TASK GOAL:
Exercise in exact copying: restate word for word only the lines below from the one containing "## Step 7: Arg47 and Leu53" through the one containing "## Step 9: Gly20 and Val74", omitting any pictures.

####################

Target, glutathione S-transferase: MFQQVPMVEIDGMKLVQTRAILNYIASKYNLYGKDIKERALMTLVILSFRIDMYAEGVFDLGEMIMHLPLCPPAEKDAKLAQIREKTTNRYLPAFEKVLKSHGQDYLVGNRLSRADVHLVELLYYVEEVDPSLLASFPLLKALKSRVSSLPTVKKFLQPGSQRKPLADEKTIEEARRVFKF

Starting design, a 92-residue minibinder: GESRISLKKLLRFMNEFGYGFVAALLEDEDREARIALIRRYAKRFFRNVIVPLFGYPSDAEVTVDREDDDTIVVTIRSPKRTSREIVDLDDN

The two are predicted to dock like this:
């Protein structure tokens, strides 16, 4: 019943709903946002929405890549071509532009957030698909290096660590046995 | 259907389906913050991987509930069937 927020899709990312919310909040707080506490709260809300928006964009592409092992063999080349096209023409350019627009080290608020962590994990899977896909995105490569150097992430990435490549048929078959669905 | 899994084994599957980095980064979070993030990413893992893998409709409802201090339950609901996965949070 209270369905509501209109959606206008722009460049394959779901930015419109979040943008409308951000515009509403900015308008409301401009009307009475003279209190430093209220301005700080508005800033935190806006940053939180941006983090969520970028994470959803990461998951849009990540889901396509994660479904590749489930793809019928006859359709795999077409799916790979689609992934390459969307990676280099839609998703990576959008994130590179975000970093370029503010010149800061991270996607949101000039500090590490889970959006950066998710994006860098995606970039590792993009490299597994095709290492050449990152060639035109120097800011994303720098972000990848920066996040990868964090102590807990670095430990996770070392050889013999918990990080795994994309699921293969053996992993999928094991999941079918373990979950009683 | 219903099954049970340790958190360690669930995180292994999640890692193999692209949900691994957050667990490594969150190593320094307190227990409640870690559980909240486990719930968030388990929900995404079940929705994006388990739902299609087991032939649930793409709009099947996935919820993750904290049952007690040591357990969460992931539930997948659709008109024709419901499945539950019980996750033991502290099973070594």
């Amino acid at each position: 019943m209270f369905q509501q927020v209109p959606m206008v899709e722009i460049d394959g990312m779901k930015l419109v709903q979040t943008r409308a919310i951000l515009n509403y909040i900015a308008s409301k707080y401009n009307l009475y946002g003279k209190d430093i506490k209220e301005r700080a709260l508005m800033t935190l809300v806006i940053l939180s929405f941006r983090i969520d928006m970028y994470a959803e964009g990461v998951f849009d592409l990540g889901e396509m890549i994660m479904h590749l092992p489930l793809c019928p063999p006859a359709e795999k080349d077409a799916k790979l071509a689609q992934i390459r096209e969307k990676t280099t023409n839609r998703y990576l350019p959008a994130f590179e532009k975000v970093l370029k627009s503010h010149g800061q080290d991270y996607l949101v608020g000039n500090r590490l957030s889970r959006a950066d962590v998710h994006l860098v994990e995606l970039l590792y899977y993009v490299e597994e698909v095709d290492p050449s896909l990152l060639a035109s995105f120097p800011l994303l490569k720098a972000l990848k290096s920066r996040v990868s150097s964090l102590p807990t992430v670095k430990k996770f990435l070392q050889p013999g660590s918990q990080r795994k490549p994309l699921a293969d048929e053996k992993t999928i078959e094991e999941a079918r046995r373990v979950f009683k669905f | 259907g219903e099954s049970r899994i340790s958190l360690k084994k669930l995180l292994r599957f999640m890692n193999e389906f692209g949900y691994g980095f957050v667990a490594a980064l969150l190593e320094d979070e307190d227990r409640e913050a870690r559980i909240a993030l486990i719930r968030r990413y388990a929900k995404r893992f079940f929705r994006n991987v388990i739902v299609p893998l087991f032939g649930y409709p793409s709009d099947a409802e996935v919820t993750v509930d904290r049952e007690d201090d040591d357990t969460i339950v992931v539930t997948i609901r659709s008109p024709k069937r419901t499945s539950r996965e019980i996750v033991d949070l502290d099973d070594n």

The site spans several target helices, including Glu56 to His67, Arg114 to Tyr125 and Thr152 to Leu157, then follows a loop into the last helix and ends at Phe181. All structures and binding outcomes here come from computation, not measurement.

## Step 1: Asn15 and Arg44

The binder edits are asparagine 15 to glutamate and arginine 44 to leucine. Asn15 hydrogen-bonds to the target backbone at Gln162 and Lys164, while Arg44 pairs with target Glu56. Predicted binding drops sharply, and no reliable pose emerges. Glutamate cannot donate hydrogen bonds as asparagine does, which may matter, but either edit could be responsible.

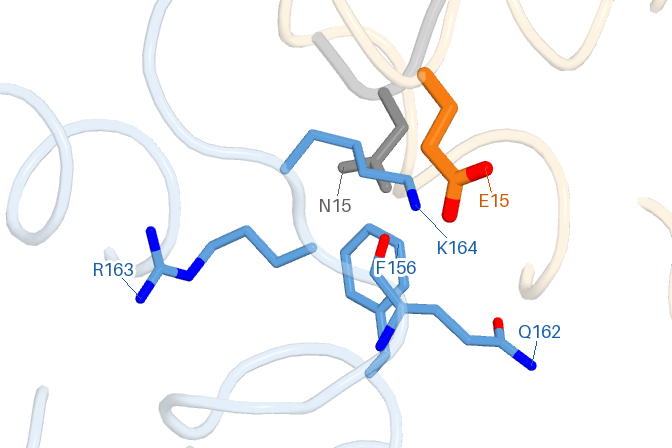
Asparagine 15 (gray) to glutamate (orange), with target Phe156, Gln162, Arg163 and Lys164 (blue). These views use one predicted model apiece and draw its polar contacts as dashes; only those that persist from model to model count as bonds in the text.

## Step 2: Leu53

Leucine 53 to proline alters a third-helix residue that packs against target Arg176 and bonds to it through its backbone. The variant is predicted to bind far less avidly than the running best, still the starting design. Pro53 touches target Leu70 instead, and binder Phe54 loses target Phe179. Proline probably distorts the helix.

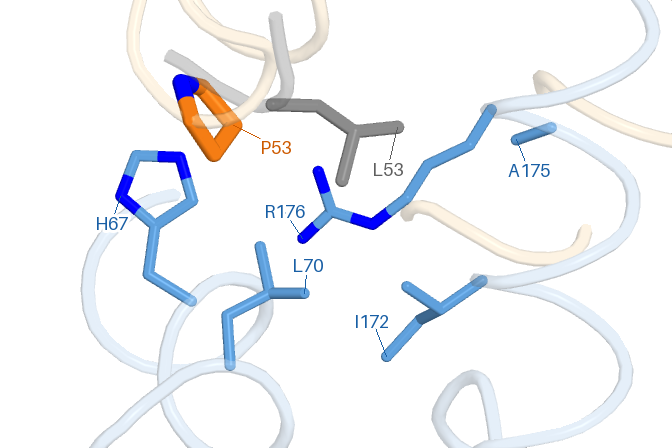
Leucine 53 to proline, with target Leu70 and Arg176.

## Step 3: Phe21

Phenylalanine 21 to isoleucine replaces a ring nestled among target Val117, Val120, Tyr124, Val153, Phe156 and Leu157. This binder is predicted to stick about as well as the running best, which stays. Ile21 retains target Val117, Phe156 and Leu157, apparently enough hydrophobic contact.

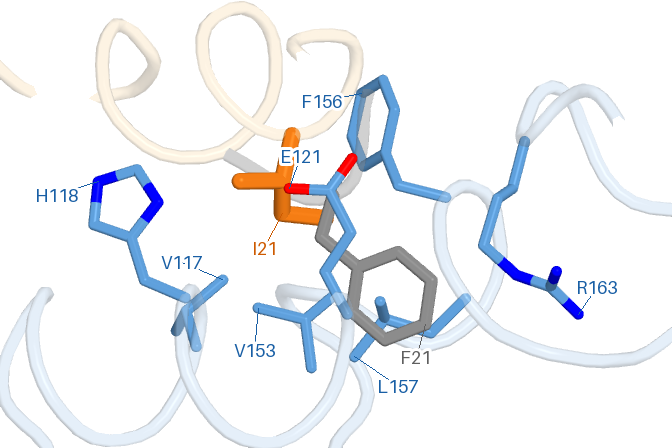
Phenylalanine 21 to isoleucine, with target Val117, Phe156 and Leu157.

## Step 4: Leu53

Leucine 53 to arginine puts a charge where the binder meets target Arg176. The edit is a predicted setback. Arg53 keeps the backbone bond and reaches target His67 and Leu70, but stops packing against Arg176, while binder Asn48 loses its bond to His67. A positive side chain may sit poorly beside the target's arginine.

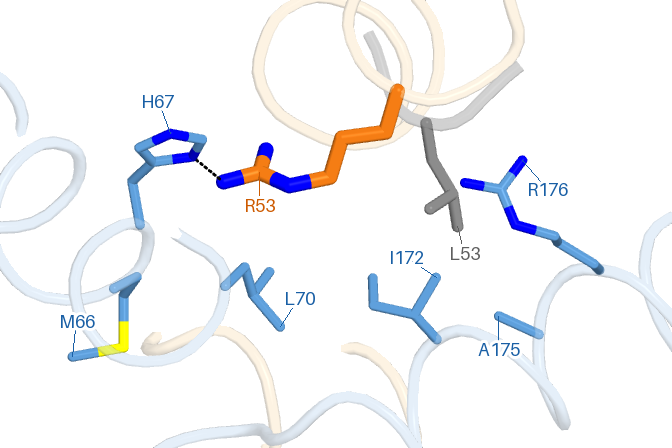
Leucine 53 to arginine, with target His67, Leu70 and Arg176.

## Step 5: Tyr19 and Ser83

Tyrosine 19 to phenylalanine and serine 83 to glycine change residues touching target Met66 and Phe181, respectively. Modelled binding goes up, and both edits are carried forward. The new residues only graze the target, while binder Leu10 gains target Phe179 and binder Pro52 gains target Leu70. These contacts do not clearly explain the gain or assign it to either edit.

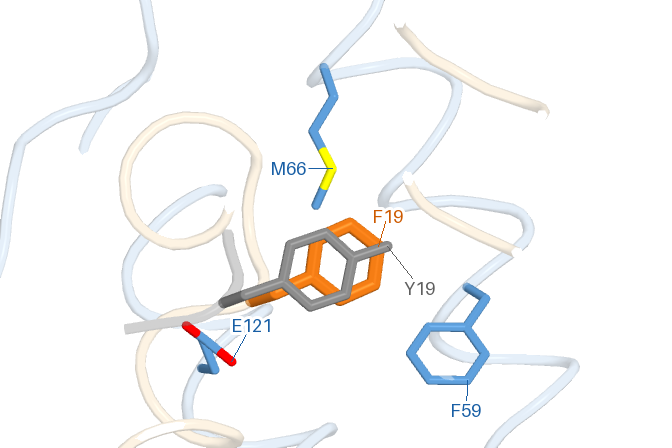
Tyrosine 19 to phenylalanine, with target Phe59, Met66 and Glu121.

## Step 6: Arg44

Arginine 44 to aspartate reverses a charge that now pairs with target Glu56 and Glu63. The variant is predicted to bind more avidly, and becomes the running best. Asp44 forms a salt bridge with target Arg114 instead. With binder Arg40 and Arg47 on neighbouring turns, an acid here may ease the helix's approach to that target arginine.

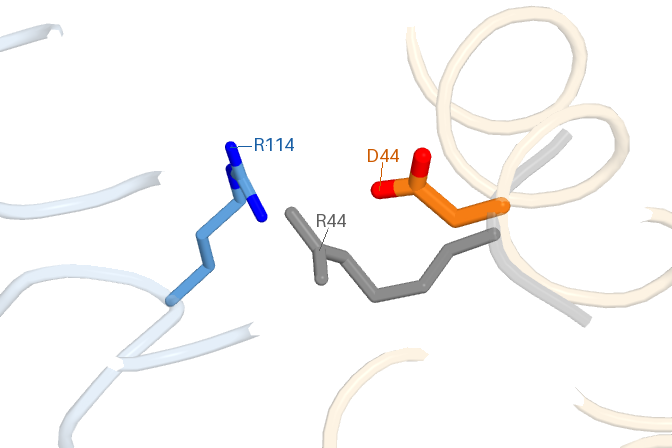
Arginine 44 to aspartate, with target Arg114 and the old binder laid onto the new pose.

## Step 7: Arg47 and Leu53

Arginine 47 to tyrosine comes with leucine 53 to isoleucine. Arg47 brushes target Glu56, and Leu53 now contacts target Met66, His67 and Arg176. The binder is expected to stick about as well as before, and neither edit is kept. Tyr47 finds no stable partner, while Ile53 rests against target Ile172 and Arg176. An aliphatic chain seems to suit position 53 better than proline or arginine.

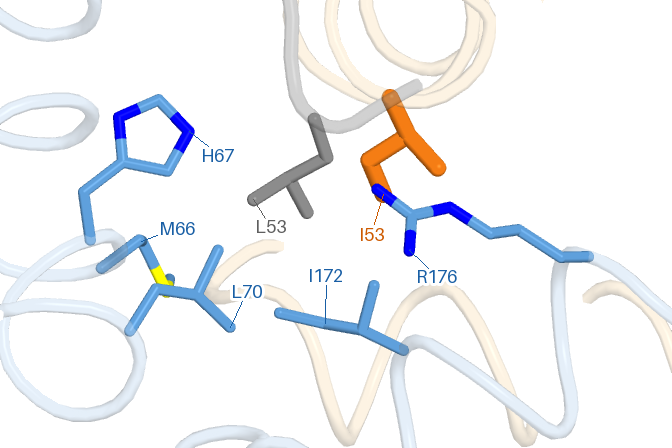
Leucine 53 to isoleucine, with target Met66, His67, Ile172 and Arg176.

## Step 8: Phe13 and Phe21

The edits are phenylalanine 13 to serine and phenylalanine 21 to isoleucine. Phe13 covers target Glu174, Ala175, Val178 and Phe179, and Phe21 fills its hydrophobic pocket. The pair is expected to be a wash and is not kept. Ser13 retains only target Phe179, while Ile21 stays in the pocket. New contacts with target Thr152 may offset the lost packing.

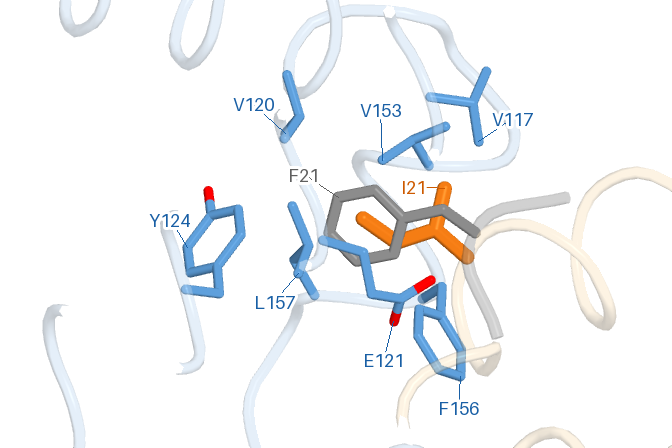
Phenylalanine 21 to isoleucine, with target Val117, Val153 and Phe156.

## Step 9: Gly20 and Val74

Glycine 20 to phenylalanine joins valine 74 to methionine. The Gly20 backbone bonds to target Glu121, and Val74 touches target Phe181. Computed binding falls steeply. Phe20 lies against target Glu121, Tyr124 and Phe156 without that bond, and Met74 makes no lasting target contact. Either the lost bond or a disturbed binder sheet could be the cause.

####################

TASK OUTPUT:
## Step 7: Arg47 and Leu53

Arginine 47 to tyrosine comes with leucine 53 to isoleucine. Arg47 brushes target Glu56, and Leu53 now contacts target Met66, His67 and Arg176. The binder is expected to stick about as well as before, and neither edit is kept. Tyr47 finds no stable partner, while Ile53 rests against target Ile172 and Arg176. An aliphatic chain seems to suit position 53 better than proline or arginine.

Leucine 53 to isoleucine, with target Met66, His67, Ile172 and Arg176.

## Step 8: Phe13 and Phe21

The edits are phenylalanine 13 to serine and phenylalanine 21 to isoleucine. Phe13 covers target Glu174, Ala175, Val178 and Phe179, and Phe21 fills its hydrophobic pocket. The pair is expected to be a wash and is not kept. Ser13 retains only target Phe179, while Ile21 stays in the pocket. New contacts with target Thr152 may offset the lost packing.

Phenylalanine 21 to isoleucine, with target Val117, Val153 and Phe156.

## Step 9: Gly20 and Val74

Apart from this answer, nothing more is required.